◆ **Aim of the task**
Would you print the lines below exactly, beginning at the line that has "1. p.Thr107Ser, in" and stopping after the line that has "p.Leu33Val with target Leu67 and Ala82."? Only those lines, and no pictures.

◆ **Exercise inputs**
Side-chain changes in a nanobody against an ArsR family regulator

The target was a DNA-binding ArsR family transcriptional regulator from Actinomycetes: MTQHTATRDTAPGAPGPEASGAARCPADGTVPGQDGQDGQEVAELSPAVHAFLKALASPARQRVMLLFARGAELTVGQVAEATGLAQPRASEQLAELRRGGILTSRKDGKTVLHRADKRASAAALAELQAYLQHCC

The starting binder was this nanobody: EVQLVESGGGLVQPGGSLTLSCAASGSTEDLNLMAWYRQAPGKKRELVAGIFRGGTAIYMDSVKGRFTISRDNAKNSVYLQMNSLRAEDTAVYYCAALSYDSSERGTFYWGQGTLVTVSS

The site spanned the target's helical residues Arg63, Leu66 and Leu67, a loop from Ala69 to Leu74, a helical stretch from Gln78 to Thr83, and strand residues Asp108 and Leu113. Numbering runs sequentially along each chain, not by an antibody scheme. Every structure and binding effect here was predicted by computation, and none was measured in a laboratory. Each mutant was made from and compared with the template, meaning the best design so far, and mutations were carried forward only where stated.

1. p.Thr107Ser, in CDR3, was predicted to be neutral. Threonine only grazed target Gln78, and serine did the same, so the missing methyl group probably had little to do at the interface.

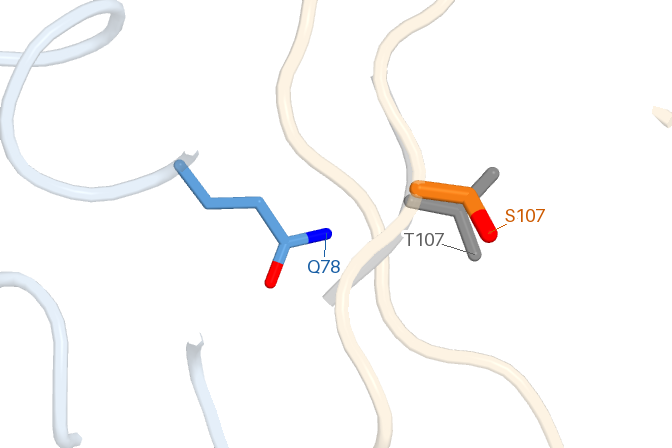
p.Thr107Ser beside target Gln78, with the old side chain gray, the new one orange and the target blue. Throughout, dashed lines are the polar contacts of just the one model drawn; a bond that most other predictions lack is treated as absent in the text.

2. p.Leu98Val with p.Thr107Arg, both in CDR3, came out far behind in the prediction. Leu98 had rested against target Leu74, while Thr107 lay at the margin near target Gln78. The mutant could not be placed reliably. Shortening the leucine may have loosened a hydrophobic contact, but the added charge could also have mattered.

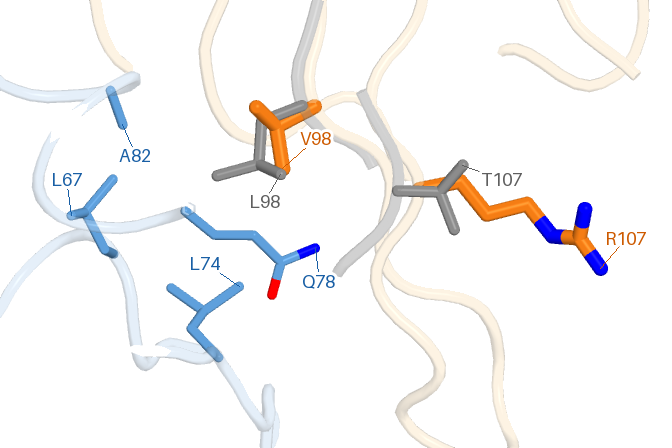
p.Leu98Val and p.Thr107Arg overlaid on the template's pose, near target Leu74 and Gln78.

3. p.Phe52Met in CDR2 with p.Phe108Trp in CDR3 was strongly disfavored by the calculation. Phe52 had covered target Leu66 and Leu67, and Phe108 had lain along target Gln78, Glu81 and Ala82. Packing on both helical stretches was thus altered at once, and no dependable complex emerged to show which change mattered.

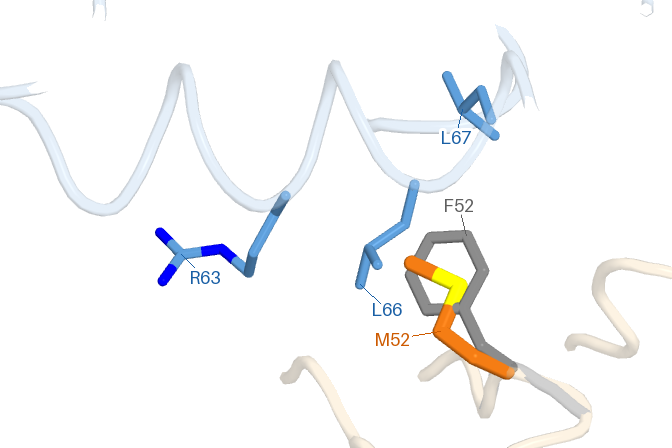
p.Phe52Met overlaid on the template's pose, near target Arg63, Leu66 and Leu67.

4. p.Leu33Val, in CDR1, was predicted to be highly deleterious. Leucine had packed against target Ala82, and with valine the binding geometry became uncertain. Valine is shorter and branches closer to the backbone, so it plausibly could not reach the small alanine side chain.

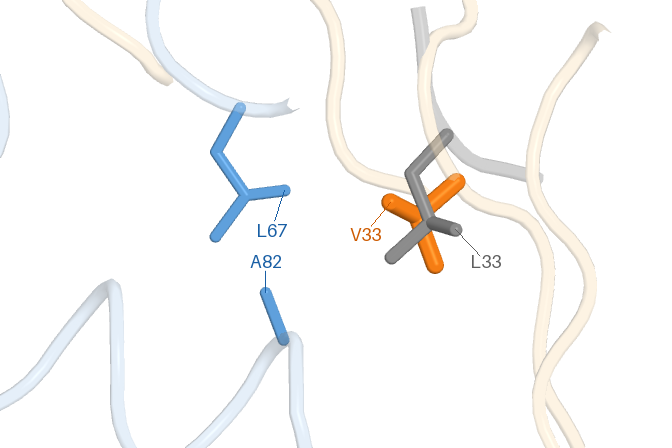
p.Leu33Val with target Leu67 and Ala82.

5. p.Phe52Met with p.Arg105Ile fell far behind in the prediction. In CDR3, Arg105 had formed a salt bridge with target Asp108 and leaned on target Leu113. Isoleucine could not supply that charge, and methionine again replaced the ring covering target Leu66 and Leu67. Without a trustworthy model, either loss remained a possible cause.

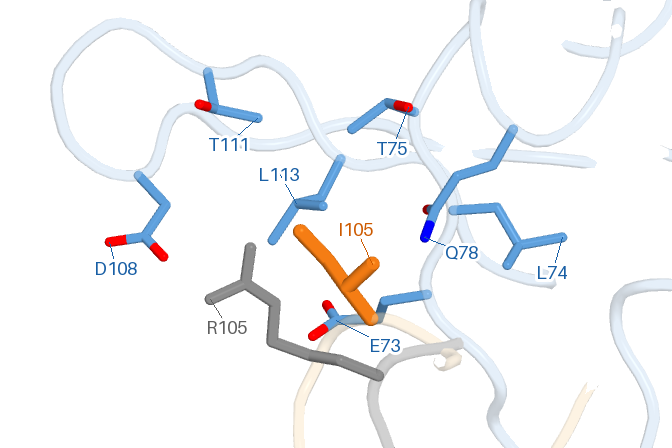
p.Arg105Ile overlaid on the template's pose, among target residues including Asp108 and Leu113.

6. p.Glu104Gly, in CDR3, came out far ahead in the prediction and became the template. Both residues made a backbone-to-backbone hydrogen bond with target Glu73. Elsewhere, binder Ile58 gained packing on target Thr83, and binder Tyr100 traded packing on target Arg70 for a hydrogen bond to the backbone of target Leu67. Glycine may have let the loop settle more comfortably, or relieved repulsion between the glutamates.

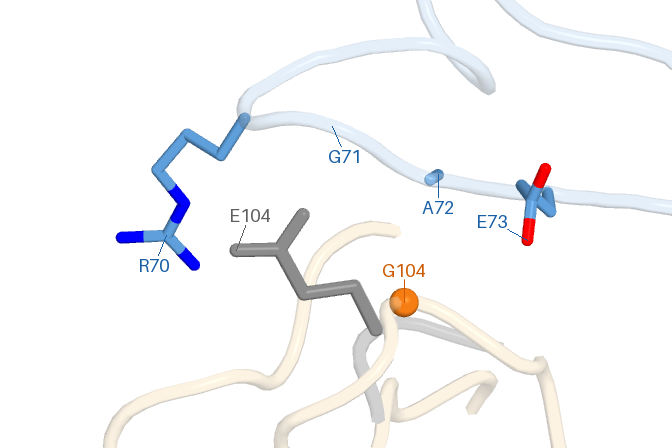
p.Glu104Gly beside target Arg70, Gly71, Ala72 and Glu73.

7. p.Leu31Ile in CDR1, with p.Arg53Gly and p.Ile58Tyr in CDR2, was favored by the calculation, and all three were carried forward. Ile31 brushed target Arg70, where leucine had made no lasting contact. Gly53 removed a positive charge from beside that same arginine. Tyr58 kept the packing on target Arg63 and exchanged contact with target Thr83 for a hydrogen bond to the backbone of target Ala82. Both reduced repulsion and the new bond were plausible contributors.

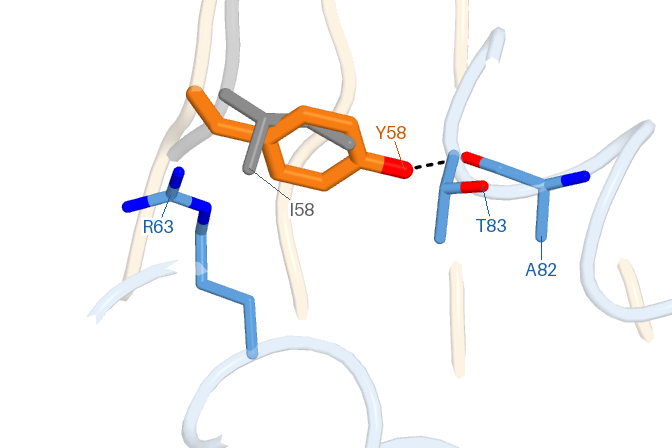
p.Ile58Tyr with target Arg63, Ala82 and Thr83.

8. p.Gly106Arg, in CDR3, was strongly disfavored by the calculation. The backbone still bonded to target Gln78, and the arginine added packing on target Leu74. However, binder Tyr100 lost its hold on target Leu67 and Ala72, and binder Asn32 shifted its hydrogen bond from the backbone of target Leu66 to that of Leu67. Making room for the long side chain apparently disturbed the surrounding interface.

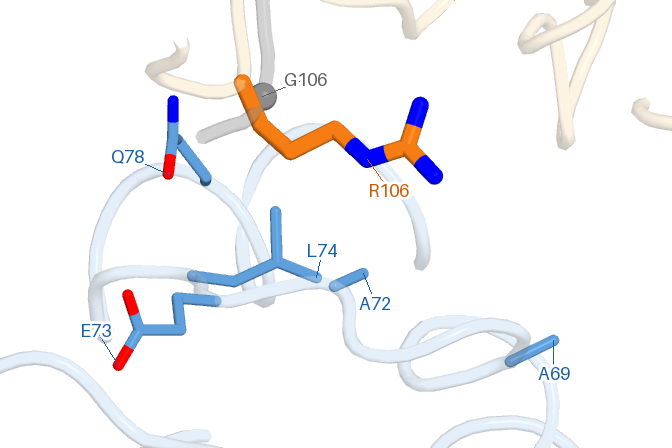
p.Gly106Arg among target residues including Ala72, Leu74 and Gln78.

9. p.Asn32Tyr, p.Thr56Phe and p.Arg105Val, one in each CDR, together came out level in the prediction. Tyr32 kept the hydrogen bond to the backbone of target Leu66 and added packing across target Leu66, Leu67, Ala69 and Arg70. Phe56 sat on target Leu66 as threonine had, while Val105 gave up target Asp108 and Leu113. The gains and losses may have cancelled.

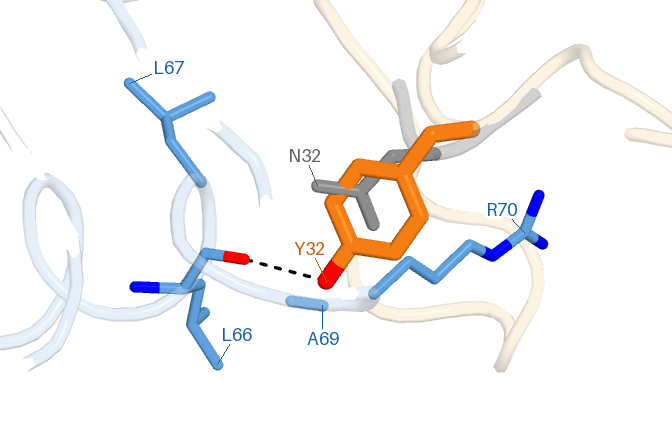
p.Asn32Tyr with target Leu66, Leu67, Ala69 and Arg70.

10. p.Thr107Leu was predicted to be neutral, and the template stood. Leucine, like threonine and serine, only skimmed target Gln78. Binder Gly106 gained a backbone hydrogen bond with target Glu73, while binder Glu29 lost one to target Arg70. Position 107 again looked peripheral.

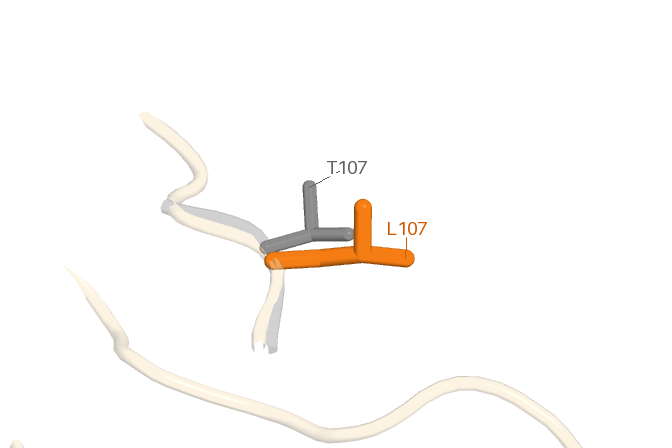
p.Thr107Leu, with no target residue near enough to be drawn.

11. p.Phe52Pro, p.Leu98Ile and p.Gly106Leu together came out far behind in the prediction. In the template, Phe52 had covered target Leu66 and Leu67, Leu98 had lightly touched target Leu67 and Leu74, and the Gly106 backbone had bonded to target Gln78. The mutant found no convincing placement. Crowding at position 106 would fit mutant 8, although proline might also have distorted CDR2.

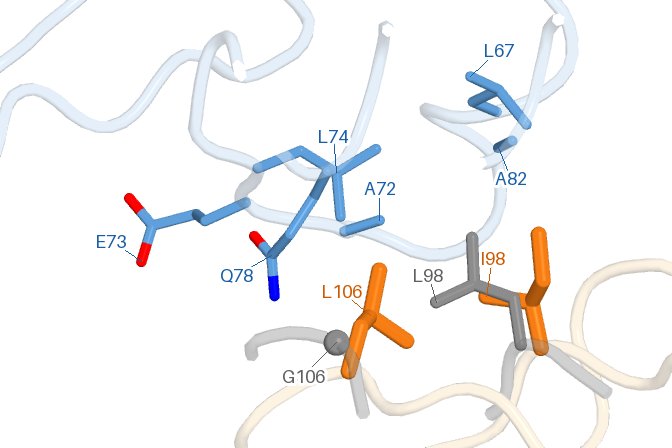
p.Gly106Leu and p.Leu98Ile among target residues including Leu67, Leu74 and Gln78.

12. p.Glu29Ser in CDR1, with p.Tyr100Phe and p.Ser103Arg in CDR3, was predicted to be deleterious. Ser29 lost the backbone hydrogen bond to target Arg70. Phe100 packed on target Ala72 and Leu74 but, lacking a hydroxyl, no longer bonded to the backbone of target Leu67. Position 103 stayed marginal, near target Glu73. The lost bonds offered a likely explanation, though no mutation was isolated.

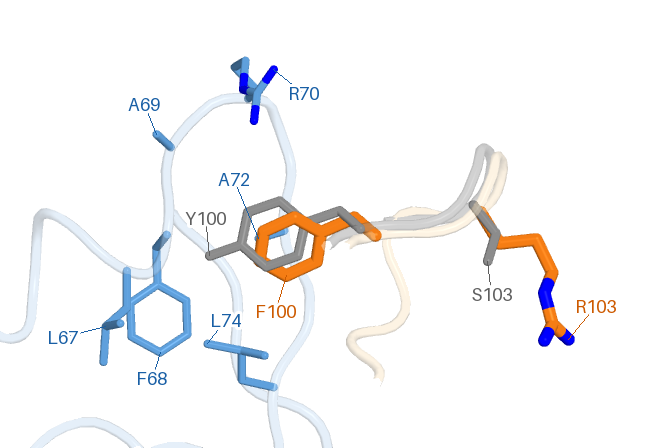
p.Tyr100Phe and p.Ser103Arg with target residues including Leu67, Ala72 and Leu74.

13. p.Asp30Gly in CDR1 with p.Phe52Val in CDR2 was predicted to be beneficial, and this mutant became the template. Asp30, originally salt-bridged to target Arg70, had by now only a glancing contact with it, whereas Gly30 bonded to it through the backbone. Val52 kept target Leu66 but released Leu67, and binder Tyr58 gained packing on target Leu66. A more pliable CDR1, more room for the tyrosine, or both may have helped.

◆ **Completed task**
1. p.Thr107Ser, in CDR3, was predicted to be neutral. Threonine only grazed target Gln78, and serine did the same, so the missing methyl group probably had little to do at the interface.

p.Thr107Ser beside target Gln78, with the old side chain gray, the new one orange and the target blue. Throughout, dashed lines are the polar contacts of just the one model drawn; a bond that most other predictions lack is treated as absent in the text.

2. p.Leu98Val with p.Thr107Arg, both in CDR3, came out far behind in the prediction. Leu98 had rested against target Leu74, while Thr107 lay at the margin near target Gln78. The mutant could not be placed reliably. Shortening the leucine may have loosened a hydrophobic contact, but the added charge could also have mattered.

p.Leu98Val and p.Thr107Arg overlaid on the template's pose, near target Leu74 and Gln78.

3. p.Phe52Met in CDR2 with p.Phe108Trp in CDR3 was strongly disfavored by the calculation. Phe52 had covered target Leu66 and Leu67, and Phe108 had lain along target Gln78, Glu81 and Ala82. Packing on both helical stretches was thus altered at once, and no dependable complex emerged to show which change mattered.

p.Phe52Met overlaid on the template's pose, near target Arg63, Leu66 and Leu67.

4. p.Leu33Val, in CDR1, was predicted to be highly deleterious. Leucine had packed against target Ala82, and with valine the binding geometry became uncertain. Valine is shorter and branches closer to the backbone, so it plausibly could not reach the small alanine side chain.

p.Leu33Val with target Leu67 and Ala82.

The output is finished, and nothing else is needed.